** PROBLEM TO WORK ON **
In the entries below, find the line with "Close-up of Y68L" and the line with "Close-up of L59R, with", then retype both and everything between them exactly. Do not copy the pictures.
START RECORDS FOR PROCESSING
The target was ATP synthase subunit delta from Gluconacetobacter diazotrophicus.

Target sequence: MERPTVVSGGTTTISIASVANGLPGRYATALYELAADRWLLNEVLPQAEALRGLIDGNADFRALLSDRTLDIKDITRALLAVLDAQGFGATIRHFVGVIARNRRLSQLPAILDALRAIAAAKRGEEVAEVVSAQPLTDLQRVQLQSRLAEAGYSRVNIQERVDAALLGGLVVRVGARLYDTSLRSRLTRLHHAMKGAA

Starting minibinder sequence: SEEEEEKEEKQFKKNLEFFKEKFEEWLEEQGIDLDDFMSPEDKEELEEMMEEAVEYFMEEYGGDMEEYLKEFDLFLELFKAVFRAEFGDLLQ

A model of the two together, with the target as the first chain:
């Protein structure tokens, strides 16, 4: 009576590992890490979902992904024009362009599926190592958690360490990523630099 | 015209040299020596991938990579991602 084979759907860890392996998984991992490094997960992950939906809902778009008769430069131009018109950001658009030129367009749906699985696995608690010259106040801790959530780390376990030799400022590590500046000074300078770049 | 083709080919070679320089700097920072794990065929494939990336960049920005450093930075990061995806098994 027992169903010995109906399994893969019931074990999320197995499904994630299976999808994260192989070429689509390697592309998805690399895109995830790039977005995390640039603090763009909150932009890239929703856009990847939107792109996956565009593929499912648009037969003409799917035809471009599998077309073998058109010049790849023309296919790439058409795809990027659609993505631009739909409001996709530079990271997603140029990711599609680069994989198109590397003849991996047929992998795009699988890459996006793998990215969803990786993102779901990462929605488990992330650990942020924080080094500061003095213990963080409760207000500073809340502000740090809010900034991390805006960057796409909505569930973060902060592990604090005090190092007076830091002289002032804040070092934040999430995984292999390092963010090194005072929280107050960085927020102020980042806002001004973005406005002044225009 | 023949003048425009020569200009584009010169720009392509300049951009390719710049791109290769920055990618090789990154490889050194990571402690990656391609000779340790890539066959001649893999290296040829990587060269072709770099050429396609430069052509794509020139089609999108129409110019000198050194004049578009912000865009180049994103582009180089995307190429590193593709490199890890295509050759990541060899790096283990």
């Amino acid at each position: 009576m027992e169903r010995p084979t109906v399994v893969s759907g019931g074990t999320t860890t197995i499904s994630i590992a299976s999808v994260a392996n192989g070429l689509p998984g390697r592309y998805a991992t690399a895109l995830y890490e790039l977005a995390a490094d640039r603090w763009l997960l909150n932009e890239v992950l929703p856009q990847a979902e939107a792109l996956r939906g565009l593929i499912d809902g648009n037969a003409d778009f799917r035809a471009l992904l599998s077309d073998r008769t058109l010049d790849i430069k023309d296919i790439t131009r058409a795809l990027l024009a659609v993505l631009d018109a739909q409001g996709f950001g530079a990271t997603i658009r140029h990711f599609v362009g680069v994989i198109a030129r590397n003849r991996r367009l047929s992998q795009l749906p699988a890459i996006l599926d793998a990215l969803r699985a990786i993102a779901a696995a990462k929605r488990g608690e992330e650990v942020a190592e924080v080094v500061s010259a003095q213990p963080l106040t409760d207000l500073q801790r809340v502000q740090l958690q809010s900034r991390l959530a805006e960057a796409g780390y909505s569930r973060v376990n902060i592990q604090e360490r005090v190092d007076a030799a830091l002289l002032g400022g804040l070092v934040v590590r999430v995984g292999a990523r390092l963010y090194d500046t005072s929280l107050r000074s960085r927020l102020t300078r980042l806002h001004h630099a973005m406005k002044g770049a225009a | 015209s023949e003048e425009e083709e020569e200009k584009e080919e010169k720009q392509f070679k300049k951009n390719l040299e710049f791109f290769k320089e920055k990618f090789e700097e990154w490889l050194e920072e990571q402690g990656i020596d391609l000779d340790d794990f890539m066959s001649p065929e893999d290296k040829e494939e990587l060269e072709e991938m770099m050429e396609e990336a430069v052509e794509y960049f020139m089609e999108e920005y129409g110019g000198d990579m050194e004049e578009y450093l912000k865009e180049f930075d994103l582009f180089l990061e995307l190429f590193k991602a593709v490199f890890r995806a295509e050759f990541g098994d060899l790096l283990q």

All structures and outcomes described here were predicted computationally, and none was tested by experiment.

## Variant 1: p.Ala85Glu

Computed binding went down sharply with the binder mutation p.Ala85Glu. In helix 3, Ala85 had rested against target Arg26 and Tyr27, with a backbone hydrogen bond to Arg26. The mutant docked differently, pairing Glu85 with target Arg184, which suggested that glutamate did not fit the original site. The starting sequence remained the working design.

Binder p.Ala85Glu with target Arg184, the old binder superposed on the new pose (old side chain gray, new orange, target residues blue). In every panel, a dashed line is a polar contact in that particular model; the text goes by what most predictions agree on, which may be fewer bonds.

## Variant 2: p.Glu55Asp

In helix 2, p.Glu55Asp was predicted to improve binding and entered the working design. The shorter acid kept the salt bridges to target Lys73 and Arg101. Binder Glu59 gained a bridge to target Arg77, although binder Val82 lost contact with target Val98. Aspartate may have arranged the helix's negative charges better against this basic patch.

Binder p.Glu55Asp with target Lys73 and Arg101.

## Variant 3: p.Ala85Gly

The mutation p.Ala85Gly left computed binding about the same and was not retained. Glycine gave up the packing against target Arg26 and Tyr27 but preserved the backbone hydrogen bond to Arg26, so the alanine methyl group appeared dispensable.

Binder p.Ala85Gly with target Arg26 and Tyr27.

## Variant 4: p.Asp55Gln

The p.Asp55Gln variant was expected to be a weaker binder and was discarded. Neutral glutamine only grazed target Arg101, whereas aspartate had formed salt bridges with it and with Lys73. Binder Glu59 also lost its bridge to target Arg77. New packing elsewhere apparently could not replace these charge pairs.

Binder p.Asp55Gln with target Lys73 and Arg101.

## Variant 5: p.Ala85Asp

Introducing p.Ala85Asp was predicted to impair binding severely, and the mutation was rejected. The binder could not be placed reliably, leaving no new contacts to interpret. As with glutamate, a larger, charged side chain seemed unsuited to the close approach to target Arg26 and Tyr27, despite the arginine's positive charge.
END RECORDS FOR PROCESSING
START RECORDS FOR PROCESSING
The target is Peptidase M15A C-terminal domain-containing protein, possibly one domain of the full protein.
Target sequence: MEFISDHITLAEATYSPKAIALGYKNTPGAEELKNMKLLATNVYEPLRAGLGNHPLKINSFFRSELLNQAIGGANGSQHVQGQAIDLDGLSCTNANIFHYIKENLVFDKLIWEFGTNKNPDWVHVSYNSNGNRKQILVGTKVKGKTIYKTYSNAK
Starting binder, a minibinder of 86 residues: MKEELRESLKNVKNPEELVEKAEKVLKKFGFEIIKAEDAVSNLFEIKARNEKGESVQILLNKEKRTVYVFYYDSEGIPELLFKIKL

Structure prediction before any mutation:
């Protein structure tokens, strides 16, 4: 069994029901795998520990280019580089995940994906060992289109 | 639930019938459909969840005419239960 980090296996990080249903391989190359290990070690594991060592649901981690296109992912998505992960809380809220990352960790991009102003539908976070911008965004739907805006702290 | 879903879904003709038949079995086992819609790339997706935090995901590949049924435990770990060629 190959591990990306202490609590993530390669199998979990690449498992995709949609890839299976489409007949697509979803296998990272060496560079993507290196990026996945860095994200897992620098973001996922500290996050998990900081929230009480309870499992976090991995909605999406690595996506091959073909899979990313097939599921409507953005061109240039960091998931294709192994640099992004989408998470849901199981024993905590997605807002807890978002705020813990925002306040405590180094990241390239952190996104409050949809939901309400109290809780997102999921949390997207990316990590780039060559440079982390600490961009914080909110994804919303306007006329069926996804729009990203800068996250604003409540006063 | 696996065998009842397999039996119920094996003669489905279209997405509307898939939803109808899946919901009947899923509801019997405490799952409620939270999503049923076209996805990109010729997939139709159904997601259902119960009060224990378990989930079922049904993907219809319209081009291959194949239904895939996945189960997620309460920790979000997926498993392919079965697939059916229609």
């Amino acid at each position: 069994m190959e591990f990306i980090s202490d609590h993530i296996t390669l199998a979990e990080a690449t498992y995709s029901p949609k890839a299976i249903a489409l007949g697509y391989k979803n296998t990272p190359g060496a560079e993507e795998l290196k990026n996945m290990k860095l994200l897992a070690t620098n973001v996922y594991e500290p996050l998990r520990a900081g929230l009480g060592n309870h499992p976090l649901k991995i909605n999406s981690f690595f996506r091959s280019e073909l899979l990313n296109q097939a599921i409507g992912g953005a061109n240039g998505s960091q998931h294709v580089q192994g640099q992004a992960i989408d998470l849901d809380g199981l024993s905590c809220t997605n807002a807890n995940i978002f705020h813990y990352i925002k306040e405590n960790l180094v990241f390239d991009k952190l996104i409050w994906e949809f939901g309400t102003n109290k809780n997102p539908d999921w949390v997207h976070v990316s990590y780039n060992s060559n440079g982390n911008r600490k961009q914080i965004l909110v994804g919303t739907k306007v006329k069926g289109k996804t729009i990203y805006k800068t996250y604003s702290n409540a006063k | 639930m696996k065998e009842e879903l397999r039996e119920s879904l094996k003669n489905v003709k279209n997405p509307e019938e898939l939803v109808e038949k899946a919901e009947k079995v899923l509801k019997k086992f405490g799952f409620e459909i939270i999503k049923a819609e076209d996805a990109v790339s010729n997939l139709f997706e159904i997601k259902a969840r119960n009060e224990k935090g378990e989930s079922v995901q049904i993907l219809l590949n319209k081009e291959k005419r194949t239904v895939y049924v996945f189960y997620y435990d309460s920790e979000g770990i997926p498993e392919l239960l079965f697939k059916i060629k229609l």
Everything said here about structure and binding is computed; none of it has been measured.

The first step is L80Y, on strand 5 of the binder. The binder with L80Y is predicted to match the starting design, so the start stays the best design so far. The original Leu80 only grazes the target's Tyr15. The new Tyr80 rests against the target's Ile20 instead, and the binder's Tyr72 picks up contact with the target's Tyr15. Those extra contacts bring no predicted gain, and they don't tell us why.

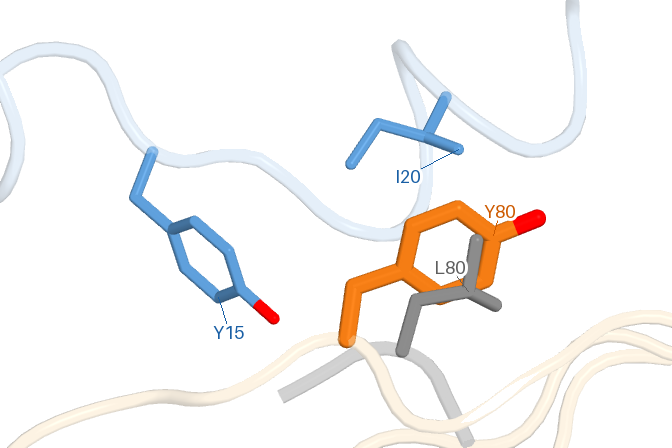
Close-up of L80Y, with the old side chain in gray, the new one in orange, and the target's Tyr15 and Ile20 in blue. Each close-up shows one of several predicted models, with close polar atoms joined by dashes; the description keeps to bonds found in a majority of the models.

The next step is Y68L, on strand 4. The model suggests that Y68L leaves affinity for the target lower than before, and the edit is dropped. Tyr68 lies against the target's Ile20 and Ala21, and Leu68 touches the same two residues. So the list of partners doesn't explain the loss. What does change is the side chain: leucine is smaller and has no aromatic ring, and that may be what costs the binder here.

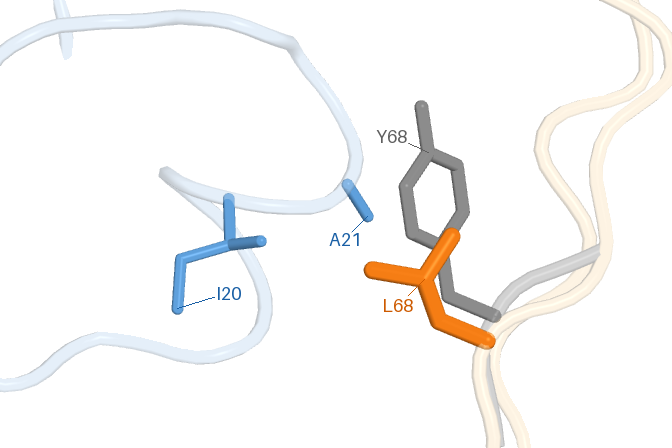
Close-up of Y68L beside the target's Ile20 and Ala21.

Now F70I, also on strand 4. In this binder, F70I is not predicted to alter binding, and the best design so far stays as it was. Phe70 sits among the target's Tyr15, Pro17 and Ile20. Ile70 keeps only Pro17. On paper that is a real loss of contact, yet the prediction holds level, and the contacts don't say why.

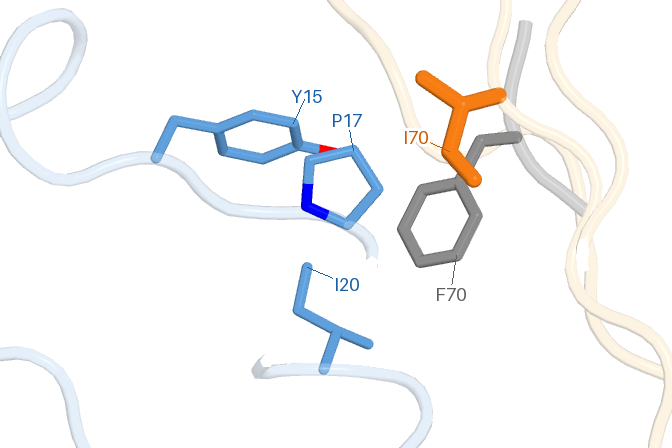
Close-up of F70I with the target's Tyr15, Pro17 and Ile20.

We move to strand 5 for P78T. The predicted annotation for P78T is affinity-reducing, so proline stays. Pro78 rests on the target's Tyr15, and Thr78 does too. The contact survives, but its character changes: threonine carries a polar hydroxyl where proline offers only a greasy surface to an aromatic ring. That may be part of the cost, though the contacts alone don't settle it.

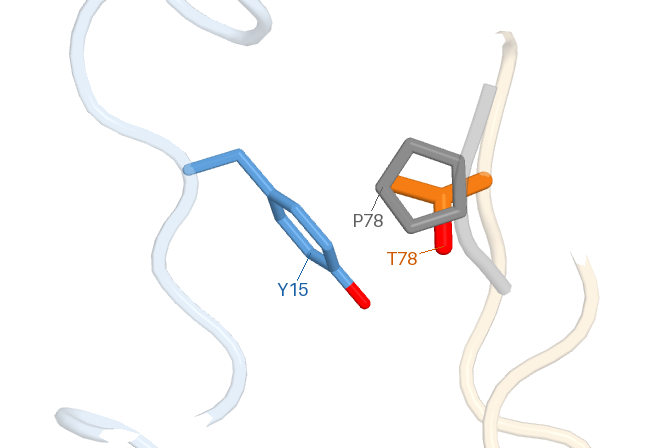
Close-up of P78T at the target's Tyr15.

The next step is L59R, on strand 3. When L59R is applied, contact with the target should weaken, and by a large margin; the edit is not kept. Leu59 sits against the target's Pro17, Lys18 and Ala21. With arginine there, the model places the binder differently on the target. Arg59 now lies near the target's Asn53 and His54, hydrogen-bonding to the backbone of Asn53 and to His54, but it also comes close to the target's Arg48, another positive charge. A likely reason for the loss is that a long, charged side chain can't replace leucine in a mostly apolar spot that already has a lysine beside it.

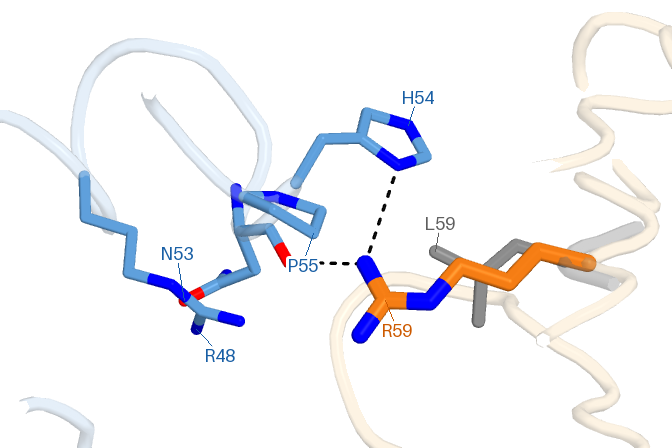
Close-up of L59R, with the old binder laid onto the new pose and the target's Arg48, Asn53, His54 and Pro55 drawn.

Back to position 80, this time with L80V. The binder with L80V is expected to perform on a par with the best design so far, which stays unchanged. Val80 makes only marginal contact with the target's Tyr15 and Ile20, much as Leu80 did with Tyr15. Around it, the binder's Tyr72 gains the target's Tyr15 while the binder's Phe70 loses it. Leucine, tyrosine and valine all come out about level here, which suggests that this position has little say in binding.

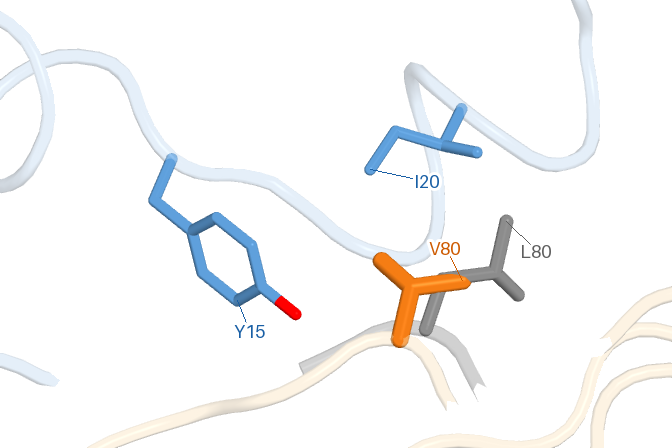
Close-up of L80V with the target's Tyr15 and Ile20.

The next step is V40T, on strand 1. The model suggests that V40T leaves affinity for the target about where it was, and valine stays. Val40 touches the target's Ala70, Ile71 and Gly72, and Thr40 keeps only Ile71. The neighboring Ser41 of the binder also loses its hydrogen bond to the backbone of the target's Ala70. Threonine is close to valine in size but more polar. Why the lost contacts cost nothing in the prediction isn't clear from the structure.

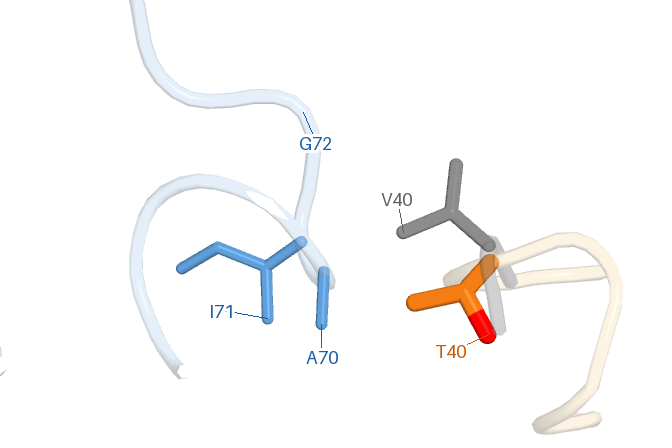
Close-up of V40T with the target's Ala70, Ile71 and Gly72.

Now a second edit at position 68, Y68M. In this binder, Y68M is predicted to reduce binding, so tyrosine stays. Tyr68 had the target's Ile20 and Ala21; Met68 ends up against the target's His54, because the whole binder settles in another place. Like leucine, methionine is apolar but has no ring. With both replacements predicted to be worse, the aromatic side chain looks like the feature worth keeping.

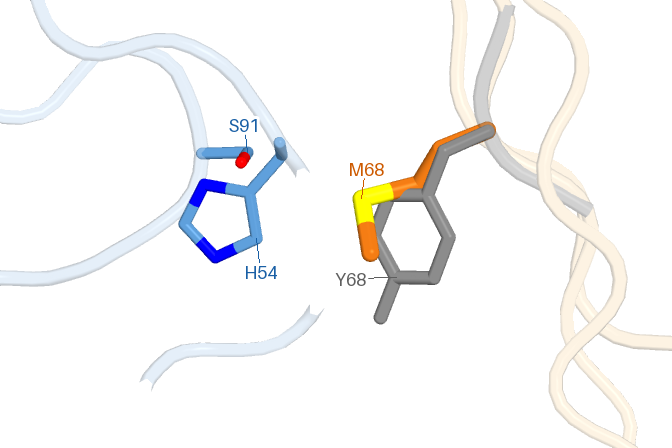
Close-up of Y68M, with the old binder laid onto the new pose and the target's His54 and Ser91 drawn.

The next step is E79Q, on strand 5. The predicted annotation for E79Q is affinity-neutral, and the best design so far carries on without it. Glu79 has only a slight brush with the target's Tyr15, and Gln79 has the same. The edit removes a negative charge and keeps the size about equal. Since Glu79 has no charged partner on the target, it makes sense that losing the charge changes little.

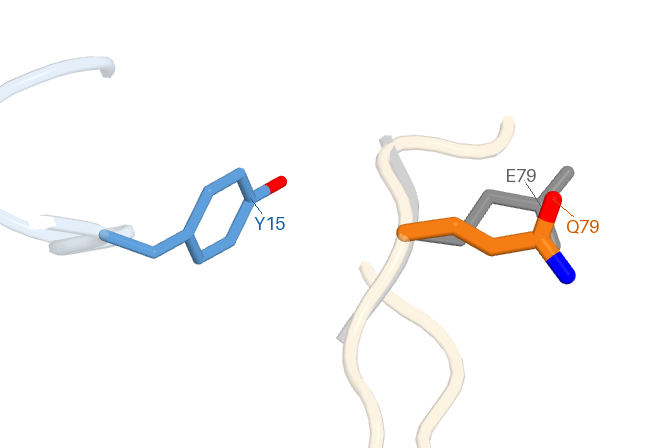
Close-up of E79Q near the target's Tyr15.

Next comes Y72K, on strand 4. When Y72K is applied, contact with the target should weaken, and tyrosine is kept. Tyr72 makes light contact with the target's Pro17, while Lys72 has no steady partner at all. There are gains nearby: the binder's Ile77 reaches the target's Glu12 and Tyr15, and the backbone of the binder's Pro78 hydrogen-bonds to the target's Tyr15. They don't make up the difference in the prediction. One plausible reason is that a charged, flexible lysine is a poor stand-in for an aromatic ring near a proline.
END RECORDS FOR PROCESSING
START RECORDS FOR PROCESSING
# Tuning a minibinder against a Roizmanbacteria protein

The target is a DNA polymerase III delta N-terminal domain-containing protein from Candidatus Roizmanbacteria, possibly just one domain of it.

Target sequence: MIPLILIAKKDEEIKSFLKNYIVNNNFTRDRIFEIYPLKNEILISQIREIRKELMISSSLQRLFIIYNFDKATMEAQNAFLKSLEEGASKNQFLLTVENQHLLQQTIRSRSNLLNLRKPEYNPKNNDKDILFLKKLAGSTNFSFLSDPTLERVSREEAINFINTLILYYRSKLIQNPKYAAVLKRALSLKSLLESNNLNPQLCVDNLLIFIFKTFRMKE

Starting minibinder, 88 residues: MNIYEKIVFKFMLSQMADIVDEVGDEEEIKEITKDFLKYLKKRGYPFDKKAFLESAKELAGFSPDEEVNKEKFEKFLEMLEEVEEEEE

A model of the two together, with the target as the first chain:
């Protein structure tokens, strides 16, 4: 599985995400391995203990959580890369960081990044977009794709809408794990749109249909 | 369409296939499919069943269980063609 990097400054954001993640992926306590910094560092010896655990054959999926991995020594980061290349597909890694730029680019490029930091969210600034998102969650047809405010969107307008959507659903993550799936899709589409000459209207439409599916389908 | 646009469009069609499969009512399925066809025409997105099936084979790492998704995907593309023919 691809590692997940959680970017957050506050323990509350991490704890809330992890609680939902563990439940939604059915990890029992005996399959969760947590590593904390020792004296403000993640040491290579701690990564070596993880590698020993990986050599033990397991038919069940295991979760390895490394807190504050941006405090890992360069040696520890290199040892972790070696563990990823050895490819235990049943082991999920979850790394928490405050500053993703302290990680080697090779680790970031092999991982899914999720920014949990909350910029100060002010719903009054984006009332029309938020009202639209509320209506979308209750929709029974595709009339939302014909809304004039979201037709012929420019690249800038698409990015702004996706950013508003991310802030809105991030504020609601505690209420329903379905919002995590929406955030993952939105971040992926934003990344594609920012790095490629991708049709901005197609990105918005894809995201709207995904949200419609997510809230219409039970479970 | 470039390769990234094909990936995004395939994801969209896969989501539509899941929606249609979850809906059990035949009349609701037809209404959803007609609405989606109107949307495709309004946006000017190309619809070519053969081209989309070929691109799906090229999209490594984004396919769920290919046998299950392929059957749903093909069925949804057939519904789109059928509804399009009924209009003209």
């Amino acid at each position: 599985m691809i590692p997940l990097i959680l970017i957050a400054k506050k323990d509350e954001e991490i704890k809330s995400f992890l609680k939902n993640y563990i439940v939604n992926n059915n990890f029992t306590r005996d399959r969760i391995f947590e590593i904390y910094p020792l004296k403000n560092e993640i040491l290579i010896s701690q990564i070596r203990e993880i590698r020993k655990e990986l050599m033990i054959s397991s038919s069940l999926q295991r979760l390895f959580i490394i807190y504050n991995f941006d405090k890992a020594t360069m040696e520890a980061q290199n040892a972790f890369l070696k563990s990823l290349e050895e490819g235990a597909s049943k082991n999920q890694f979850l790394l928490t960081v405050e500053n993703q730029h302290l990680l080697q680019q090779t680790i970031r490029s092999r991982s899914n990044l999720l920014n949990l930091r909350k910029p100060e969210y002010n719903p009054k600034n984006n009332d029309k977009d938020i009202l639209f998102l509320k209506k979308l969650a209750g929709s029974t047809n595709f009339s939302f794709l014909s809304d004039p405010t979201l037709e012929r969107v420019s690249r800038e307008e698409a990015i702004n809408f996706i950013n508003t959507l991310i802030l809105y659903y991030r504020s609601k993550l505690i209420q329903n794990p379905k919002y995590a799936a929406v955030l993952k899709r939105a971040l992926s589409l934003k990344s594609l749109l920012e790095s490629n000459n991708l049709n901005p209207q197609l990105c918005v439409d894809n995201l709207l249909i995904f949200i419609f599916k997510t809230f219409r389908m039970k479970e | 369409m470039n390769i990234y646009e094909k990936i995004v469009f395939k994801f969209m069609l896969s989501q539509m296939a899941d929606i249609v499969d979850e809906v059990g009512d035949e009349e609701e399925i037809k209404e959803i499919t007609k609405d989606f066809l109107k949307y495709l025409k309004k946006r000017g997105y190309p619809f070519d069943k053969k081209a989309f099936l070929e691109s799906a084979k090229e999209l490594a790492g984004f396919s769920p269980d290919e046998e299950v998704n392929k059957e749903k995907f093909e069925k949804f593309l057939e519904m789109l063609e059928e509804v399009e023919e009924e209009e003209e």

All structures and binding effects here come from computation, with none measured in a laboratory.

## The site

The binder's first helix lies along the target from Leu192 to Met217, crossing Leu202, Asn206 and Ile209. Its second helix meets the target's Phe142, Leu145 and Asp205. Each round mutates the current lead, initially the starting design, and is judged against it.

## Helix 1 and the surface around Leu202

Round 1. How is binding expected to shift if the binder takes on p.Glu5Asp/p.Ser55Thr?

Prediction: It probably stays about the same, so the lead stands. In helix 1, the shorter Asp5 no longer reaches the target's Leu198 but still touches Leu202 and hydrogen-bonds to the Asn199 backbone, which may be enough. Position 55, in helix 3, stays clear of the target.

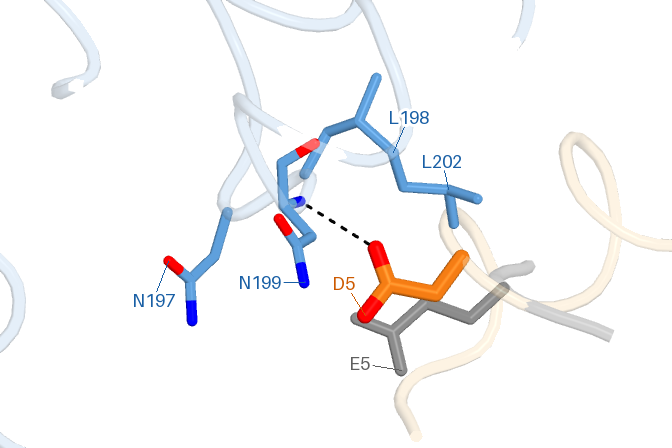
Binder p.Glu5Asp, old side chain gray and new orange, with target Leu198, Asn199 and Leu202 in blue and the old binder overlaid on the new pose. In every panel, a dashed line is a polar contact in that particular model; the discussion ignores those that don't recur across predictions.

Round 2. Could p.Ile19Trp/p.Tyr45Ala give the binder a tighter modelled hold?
END RECORDS FOR PROCESSING
** OUTPUT BELOW **
Close-up of Y68L beside the target's Ile20 and Ala21.

Now F70I, also on strand 4. In this binder, F70I is not predicted to alter binding, and the best design so far stays as it was. Phe70 sits among the target's Tyr15, Pro17 and Ile20. Ile70 keeps only Pro17. On paper that is a real loss of contact, yet the prediction holds level, and the contacts don't say why.

Close-up of F70I with the target's Tyr15, Pro17 and Ile20.

We move to strand 5 for P78T. The predicted annotation for P78T is affinity-reducing, so proline stays. Pro78 rests on the target's Tyr15, and Thr78 does too. The contact survives, but its character changes: threonine carries a polar hydroxyl where proline offers only a greasy surface to an aromatic ring. That may be part of the cost, though the contacts alone don't settle it.

Close-up of P78T at the target's Tyr15.

The next step is L59R, on strand 3. When L59R is applied, contact with the target should weaken, and by a large margin; the edit is not kept. Leu59 sits against the target's Pro17, Lys18 and Ala21. With arginine there, the model places the binder differently on the target. Arg59 now lies near the target's Asn53 and His54, hydrogen-bonding to the backbone of Asn53 and to His54, but it also comes close to the target's Arg48, another positive charge. A likely reason for the loss is that a long, charged side chain can't replace leucine in a mostly apolar spot that already has a lysine beside it.

Close-up of L59R, with the old binder laid onto the new pose and the target's Arg48, Asn53, His54 and Pro55 drawn.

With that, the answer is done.